EXERCISE BRIEF: Provide an exact copy of the lines from the beginning of the records through the line that includes "The target is", and of no others.

** SUPPLIED ENTRIES follows **

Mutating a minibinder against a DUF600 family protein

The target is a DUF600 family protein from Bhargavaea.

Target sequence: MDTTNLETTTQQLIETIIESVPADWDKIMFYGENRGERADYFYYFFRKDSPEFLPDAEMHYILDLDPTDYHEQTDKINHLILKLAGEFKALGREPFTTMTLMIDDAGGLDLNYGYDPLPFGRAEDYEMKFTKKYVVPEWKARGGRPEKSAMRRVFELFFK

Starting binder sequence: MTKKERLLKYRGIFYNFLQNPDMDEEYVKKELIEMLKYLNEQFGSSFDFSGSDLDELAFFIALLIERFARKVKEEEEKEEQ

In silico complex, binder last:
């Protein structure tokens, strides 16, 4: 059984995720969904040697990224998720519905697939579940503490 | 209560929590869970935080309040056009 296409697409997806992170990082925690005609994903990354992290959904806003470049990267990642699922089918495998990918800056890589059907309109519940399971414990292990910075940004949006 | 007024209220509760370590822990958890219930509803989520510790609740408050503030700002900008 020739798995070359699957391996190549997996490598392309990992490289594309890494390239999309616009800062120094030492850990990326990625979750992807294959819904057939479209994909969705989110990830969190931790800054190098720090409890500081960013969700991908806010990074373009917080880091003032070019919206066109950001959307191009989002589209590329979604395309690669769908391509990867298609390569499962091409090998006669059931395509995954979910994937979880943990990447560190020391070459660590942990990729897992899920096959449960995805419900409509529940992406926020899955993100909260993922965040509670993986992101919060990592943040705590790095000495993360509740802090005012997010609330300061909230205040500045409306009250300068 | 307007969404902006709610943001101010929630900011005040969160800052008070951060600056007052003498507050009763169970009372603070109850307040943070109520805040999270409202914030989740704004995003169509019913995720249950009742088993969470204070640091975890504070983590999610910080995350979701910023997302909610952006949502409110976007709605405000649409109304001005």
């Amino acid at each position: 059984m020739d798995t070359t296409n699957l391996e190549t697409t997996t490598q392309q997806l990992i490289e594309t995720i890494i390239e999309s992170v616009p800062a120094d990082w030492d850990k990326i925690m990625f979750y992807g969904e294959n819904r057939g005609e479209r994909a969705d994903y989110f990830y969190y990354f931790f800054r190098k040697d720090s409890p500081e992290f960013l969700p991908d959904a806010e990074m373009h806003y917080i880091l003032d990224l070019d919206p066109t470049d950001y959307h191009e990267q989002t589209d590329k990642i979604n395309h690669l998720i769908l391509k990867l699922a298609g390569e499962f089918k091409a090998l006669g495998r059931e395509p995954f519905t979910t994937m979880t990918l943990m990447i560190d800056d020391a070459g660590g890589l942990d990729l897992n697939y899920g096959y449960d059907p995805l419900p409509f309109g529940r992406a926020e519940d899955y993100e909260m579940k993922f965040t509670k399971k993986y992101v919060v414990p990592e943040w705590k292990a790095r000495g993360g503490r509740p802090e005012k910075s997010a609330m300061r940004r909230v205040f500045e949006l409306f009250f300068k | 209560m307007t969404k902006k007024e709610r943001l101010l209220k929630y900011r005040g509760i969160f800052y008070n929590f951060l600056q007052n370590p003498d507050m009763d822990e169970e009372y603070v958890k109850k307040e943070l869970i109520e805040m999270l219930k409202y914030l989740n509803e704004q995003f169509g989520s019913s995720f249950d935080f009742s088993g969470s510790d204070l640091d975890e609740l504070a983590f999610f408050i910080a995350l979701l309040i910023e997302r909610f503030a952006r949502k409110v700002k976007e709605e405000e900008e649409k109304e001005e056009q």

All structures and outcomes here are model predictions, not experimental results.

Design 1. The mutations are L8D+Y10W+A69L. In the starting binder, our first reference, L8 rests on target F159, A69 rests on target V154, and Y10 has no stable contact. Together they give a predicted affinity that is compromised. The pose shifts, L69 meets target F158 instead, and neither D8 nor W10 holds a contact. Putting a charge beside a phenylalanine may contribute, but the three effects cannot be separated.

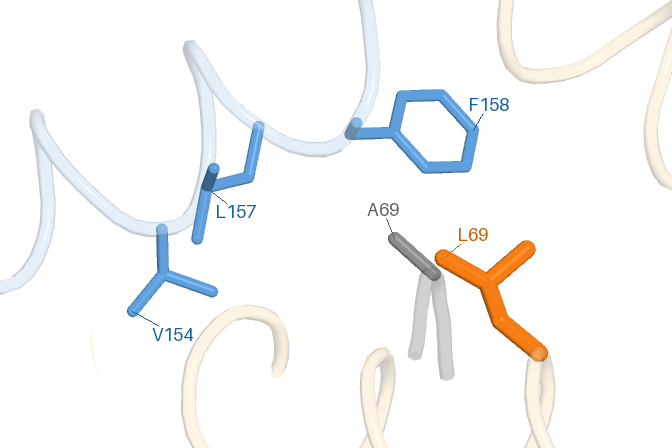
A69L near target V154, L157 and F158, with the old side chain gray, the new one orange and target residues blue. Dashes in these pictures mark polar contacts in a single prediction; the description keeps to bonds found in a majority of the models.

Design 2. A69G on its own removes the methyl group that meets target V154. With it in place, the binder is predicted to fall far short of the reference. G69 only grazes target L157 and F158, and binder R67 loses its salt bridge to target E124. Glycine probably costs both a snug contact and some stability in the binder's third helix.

** End of SUPPLIED ENTRIES **

SOLVED PROBLEM:
Mutating a minibinder against a DUF600 family protein

The target is a DUF600 family protein from Bhargavaea.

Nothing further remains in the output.